Toprak Ana “arabanın arka tekeri” olarak nitelendirilen mütevazı ve marjinal bir kesimin kendi önemini anlayıp birlik olma hayalinin sayfalara dökülmüş halidir. Bu insanların önemi hep göz ardı edildi. Bu insanlar zamanın gerisinde kalan, dünyanın geri kalmış bir parçası, hatta “az gelişmiş” olarak görüldü. Küçük çiftçiler ve sürdürülebilir gıda üreticileri neredeyse serseri olarak kabul edildi. Ama bu olumsuz yargı, temelinde ciddi bir hatayı barındırır, üstelik dünya ekonomik ve politik sistemi için ölümcül bir hata olma riskini taşır.
Onlar ömürlerini mücadele içinde geçiren, hiç boş vakti olmayan insanlar. Bulundukları yerden uzaklaşamazlar, hak ettiklerini her zaman kazanamazlar, didinirler, çabalarlar ve doğayla konuşurlar, onu üretken kılarlar, kendi toplumları ve diğerleri için gıda üretirler.
Bu insanlarla farklı ve değerli bir biçimde yeniden ilişki kuran gıda toplulukları kırsal ve kentsel ilişkinin yeniden tanımlanması için iyi birer laboratuvardır.

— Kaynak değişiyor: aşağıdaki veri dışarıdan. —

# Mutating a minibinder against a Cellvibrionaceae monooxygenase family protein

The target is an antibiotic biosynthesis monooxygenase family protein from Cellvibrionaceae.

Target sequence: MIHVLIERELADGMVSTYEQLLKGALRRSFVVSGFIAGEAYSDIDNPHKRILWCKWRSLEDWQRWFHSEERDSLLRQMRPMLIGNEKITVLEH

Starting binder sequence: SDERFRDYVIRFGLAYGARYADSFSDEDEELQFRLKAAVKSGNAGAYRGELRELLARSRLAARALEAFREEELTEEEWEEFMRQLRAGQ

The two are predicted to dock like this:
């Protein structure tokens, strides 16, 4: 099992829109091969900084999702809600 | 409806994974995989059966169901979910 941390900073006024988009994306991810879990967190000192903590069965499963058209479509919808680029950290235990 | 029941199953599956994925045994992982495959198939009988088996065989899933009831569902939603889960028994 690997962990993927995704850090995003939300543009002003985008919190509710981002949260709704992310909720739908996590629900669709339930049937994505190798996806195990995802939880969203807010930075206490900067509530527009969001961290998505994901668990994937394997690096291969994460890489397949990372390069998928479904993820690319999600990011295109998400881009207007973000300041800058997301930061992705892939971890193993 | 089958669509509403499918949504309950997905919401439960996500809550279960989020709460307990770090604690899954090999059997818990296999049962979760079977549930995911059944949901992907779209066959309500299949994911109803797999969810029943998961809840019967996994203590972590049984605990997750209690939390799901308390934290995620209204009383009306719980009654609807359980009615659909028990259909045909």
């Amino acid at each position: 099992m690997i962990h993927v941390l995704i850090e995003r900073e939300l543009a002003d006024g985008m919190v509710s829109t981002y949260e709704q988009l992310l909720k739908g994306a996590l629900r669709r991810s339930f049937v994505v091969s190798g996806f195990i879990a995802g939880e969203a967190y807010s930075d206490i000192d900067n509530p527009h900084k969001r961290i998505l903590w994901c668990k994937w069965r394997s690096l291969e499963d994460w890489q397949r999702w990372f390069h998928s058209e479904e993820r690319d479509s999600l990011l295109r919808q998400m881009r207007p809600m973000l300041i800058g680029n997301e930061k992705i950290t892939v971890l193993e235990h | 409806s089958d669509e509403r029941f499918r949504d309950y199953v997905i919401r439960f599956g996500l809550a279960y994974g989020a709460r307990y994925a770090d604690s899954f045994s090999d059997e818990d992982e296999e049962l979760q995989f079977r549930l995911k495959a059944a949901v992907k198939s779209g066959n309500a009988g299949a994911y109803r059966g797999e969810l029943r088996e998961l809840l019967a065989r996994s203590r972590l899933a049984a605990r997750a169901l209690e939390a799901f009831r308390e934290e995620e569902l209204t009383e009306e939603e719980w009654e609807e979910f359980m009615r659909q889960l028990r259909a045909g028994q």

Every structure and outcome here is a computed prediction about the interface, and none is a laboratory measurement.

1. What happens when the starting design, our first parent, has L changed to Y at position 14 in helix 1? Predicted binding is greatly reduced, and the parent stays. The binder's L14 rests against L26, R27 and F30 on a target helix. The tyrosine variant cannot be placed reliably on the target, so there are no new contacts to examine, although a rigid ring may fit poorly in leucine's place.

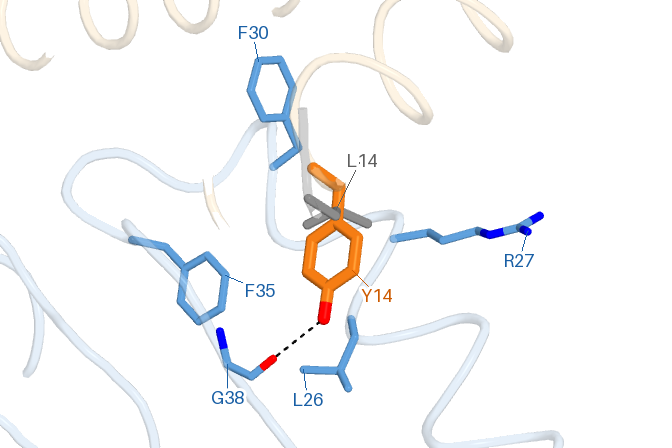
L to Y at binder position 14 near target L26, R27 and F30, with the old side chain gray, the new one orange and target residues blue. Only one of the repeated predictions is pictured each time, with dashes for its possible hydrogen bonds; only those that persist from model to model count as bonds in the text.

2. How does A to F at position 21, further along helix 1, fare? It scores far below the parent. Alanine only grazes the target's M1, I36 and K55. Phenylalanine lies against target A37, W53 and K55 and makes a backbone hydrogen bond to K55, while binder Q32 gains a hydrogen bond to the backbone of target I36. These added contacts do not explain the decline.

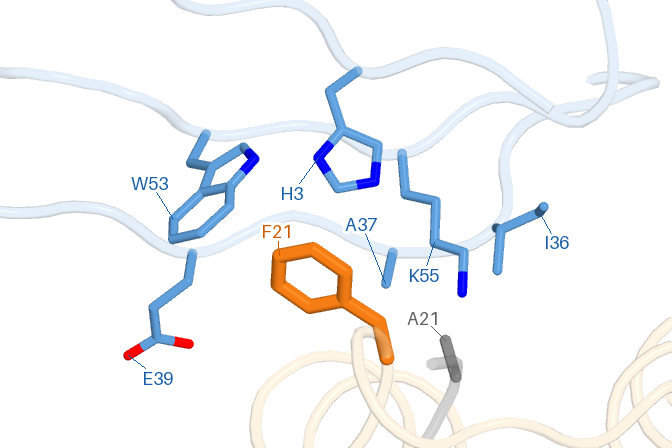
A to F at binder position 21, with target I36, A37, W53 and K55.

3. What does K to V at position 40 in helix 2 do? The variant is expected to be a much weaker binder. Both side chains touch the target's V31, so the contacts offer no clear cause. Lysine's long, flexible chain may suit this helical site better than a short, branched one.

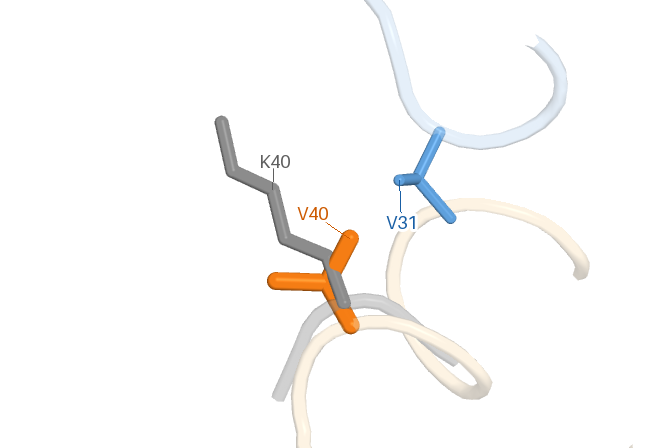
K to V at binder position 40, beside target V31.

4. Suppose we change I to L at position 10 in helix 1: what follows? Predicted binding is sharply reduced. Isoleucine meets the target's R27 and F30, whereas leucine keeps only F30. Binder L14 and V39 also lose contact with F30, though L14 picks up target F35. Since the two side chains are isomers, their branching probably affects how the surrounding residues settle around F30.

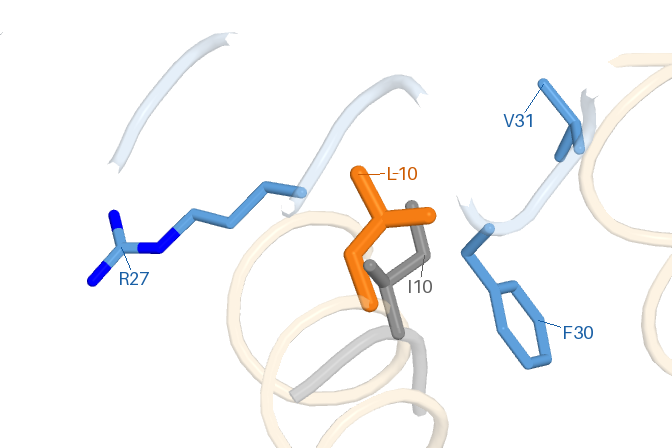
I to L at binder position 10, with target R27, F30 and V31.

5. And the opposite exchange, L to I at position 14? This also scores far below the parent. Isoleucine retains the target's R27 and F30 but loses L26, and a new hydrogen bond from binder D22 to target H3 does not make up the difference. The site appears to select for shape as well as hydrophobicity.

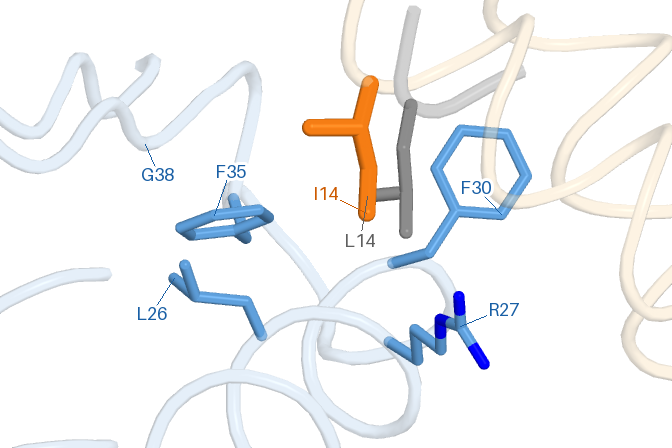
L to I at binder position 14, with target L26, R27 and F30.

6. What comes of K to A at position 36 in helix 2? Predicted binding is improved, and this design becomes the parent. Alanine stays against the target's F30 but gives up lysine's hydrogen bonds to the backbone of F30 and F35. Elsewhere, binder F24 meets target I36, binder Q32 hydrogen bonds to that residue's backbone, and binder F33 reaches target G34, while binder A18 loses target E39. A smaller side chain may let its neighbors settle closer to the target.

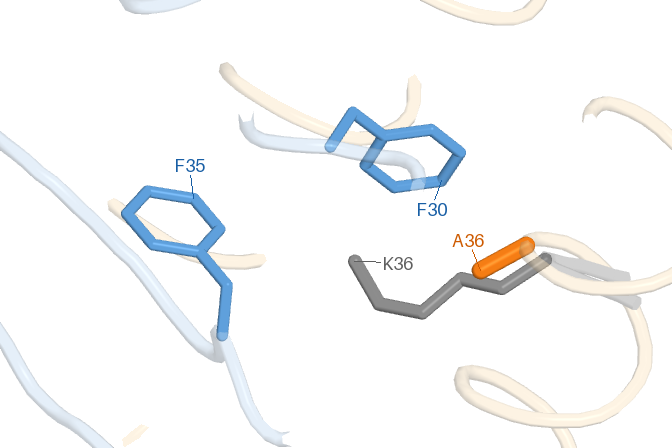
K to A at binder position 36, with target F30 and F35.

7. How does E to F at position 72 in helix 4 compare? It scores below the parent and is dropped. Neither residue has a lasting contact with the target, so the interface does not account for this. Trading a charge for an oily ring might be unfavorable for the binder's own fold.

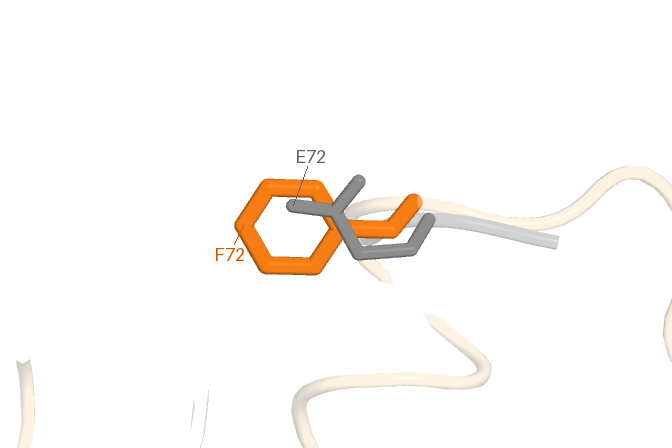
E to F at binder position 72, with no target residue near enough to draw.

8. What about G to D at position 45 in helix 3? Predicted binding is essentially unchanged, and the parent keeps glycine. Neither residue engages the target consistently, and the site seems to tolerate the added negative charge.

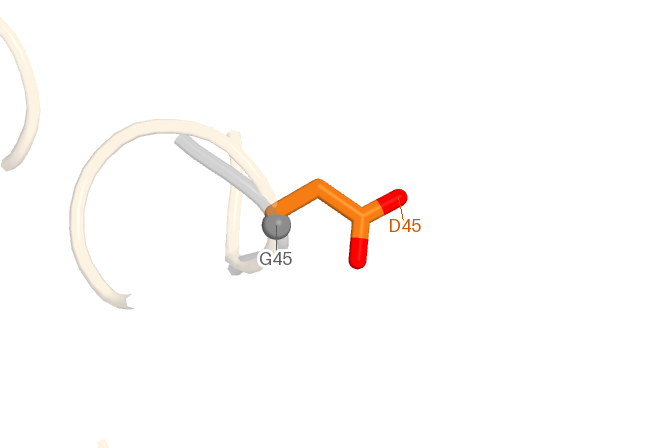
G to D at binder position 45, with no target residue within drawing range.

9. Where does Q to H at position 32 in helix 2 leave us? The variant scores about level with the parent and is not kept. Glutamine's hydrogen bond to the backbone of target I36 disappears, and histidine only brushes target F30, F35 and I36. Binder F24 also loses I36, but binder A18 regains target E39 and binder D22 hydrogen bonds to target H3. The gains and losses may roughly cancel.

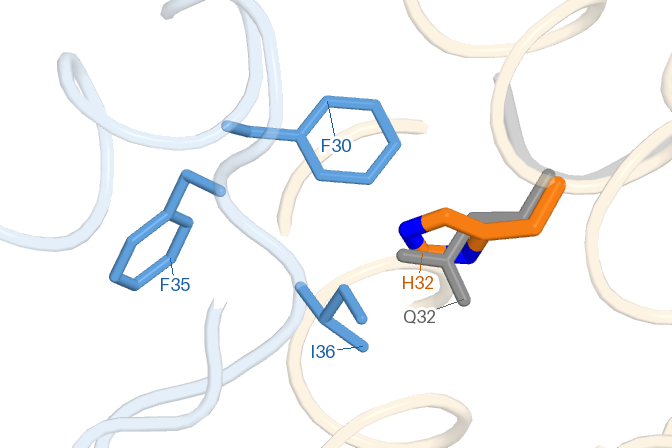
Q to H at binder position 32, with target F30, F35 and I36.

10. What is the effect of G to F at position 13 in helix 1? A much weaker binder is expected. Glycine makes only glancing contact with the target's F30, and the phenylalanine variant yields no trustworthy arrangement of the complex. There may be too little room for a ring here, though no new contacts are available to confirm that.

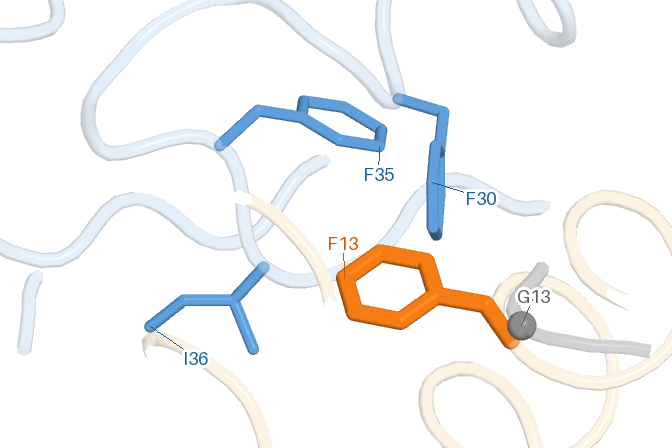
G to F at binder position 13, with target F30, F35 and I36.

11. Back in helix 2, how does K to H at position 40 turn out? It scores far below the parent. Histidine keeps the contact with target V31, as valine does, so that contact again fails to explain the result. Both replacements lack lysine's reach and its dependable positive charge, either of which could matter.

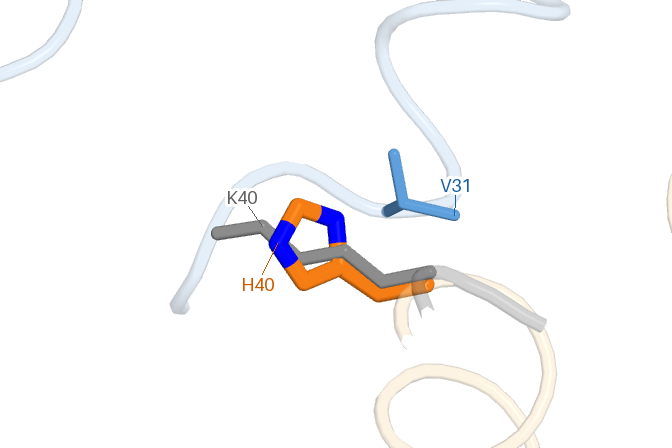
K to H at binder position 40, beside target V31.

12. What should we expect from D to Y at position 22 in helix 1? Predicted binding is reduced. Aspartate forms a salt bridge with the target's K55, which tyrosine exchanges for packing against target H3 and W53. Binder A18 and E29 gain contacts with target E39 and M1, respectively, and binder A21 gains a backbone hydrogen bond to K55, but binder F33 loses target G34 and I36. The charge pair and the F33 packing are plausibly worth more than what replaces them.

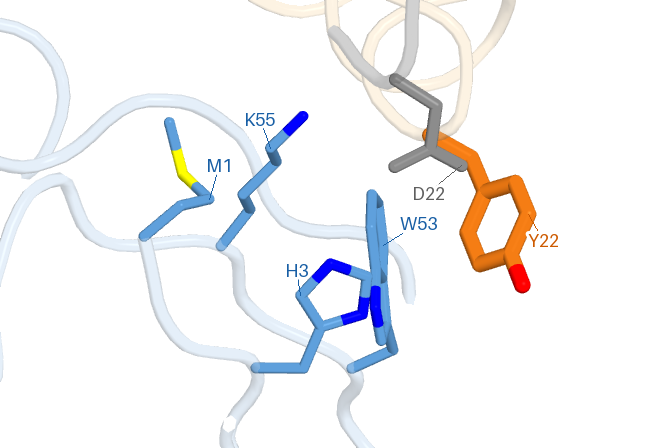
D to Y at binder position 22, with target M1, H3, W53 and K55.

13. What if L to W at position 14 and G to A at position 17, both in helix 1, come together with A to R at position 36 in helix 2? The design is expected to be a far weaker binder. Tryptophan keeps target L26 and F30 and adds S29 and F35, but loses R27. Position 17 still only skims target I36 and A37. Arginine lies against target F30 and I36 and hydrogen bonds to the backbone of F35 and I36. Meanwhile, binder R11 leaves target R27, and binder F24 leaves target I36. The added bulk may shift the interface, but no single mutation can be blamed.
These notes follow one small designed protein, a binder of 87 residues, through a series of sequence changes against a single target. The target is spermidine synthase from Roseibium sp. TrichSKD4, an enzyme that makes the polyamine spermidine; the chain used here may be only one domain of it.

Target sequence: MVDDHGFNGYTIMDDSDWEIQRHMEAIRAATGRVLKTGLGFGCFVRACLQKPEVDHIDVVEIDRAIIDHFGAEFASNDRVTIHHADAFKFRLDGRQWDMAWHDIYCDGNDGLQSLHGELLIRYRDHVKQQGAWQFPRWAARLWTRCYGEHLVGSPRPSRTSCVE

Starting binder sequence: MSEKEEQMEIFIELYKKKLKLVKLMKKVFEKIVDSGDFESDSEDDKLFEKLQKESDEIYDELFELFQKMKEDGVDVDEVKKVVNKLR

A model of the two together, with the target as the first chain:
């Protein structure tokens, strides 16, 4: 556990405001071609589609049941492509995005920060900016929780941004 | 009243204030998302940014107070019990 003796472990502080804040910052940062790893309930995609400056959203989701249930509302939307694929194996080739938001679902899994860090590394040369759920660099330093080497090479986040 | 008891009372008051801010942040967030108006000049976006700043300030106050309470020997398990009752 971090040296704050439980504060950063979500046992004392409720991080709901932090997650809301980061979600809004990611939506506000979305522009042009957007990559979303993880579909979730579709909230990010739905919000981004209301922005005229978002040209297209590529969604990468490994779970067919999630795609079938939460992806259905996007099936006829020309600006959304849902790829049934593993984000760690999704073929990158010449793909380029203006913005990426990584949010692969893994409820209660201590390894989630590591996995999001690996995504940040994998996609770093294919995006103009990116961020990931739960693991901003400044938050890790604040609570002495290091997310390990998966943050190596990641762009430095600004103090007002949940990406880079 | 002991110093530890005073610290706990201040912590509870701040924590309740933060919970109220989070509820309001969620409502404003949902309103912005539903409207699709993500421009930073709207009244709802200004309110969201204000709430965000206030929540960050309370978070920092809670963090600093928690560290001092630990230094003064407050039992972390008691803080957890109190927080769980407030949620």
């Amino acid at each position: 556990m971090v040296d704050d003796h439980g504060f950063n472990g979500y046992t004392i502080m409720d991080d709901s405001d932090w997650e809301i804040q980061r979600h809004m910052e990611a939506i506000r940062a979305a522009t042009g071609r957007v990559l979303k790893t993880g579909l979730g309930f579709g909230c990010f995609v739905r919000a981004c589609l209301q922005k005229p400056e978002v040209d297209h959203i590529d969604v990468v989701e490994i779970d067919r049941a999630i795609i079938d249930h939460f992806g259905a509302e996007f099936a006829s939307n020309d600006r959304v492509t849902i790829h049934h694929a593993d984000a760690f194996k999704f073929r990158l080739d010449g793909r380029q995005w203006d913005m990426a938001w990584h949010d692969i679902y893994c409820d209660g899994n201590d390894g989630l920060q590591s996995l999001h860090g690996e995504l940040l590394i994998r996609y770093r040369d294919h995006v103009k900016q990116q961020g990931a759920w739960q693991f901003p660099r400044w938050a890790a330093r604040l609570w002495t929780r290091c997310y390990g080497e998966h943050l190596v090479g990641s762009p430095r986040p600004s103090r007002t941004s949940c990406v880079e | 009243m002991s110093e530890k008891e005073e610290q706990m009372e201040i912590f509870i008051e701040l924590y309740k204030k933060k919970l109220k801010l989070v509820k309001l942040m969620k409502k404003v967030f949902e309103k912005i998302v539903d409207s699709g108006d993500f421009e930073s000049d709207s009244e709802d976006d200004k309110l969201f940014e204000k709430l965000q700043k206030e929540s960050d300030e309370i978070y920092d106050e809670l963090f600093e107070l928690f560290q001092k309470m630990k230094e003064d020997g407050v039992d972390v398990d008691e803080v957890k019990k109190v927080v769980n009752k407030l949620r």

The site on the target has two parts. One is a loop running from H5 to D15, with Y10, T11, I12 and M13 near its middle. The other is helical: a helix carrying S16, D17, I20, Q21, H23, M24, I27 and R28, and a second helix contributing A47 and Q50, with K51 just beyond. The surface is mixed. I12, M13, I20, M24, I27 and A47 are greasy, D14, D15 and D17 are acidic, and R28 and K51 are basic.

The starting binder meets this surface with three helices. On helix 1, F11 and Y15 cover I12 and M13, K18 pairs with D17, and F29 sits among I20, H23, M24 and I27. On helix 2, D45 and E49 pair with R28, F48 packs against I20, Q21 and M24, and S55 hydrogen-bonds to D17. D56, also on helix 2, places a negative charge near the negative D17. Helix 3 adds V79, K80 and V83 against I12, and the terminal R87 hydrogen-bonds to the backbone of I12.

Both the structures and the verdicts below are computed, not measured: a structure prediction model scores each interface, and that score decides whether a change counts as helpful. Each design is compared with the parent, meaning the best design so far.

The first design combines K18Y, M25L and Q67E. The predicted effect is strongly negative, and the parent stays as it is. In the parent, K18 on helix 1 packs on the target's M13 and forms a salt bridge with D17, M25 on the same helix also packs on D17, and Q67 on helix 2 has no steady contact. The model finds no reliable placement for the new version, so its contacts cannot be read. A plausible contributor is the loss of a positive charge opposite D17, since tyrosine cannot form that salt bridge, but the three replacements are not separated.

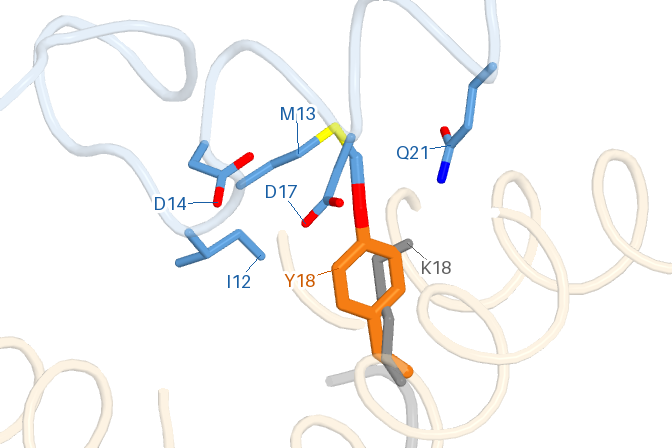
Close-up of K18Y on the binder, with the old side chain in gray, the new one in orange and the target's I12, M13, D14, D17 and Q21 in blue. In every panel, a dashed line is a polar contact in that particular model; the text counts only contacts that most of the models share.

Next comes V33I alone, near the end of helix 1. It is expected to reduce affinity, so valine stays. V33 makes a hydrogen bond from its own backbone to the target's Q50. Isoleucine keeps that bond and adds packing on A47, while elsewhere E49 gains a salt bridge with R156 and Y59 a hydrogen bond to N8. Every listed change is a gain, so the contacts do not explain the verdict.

Belki de böylece tekrar “satmak” için değil, “yemek” için gıda üretimine başlanabilir. Hatta yeniden gerçek gıda nicelikten, verimlilikten, homojenlikten, taşınabilir olmaktan daha önemli hale gelebilir.
Gıda toplulukları yerel ağlardan oluşan bir sistem oluşturmanın ilk adımıdır. Gıdanın yeniden “lezzetli, temiz ve adil” olduğu insani ve sürdürülebilir bir sistem. Ancak bu yolla hayatlarımıza yeniden “egemen” olabiliriz. Gıda, hayatlarımızı geri almanın anahtarıdır. Bütün dünyaya yayılan bu hareketin “çocukça” olduğunu düşünenler Slow Food’a bakıp dillerini ısırsınlar. Bu uzun bir yol ancak yavaşlık değeri bize bir kerede elde edemeyeceğimizi, daha önemli olan şeyin niyetler, açılmaya olan uyum, hafıza ve bakım olduğunu anlatır.